I suppose that anyone except a fool, that is except myself, would have escaped forever from the dread and disgust of that moment. I suppose that anyone else who had seen that look in Sabrina’s eyes and that emotion so unconcealed upon her face would have been — delighted. I don’t know. I can’t even find the right words for my own feelings or an apology for my actions. Perhaps it was because I suddenly felt tired, sick to death of the whole affair. I’ve argued it out over and over again and pictured the whole thing, but I can’t make the ending any different. “Ridiculous,” you say, “morbid.” Anyway, I got up and left her without a word and I never went back.
1930
Then Came the Poor
Giving a glance around the room, father visibly and carefully braced himself with his left hand on the table, trembled his right hand holding the telephone, and thrust his face forward courageously. He would have paled if he could, but that was out of the question and he just grew a shade more self-consciously red.

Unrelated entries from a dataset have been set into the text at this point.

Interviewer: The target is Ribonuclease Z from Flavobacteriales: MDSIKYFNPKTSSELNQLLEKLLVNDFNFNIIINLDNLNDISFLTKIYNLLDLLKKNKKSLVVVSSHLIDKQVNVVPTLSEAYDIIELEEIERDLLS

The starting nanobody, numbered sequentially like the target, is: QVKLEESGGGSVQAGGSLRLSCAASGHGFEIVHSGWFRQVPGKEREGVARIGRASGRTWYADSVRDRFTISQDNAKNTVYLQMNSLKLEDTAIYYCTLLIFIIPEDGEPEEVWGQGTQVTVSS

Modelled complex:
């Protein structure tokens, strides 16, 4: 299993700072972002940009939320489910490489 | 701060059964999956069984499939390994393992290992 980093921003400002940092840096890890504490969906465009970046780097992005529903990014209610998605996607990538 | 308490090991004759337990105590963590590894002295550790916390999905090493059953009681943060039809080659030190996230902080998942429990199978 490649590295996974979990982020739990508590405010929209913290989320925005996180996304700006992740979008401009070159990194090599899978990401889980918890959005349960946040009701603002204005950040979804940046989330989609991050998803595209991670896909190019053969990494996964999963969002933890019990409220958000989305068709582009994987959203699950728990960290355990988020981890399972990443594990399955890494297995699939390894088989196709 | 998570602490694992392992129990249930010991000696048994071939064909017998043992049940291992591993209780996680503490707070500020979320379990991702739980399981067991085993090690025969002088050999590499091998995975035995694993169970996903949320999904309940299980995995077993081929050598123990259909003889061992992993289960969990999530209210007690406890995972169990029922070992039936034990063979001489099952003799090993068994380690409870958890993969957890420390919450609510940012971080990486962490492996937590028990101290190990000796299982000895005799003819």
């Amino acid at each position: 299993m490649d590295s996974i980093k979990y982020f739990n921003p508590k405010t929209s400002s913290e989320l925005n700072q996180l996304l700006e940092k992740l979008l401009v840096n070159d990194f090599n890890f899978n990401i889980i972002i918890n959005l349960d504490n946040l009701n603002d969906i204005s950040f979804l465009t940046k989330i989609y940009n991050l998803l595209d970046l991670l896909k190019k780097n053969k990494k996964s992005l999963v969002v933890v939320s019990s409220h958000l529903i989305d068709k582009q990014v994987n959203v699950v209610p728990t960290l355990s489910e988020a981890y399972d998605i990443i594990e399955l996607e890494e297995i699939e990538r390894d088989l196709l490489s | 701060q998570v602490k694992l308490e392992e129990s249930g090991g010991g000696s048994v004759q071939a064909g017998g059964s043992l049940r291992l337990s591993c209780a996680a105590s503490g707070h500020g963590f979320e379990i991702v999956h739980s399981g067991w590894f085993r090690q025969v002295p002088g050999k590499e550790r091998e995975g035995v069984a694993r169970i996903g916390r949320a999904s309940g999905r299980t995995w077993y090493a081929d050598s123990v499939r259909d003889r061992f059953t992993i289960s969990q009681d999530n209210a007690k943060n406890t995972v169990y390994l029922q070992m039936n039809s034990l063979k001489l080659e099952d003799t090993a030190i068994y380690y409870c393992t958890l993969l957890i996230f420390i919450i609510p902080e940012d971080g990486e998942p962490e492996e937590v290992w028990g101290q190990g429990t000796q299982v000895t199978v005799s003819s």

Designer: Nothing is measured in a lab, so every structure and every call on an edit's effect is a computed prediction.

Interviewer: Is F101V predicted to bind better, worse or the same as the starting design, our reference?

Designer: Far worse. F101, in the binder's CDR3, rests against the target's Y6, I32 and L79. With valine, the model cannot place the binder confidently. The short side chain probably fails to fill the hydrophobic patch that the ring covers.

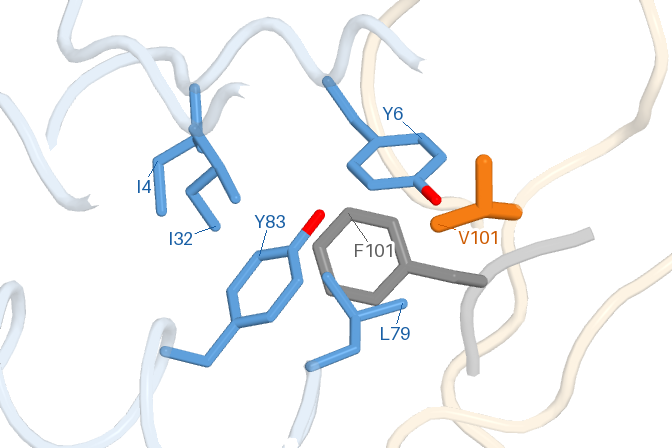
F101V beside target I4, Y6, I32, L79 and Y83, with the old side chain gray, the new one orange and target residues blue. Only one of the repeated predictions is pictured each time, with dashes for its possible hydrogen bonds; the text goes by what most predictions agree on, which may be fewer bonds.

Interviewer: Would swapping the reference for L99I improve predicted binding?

Mother was torn between a desire to whimper and an admiration for and desire to imitate father’s manly attitude.
“Keep quiet, Lil,” he said over his shoulder in a whisper, “it’s Jim.”
I could hear my Uncle Jim’s voice, roaring and excited, apparently saying the same thing over and over. My two brothers were each smoking a pipe and eyeing each other appraisingly. George, the eldest, carried it off better; he leaned against the mantle with the air of one who is about to say “Yes, sir, it’s a very serious proposition…” My two sisters were being nonchalant and earnest in turn, Myrtle all dressed up in embroidered Chinese pajamas, the pinkness of her ankles showing that she’d just had a bath; and Alison in evening clothes, with her fur coat still around her. It was almost one o’clock — this would be the last message we’d get tonight. There’d been a telegram about an hour ago; I held it in my hand and read it over and over.
REDS WIN DAY SULLIVAN AND KROWSKI SHOT THREE THOUSAND HEADED EAST VACATE OR OFFER NO RESISTANCE ELIOT MAY HOLD YET GENERAL MACLAUGHLIN.
I wondered how the Western Union happened to be still working. The telephone company had stopped running two days ago and Uncle Jim was talking over our private wire from his house down at the Neck, about twelve miles away. Among the throaty telephone sounds there was one with a hiss to it, which I recognized as—Nerissa, the name of Uncle Jim’s yacht.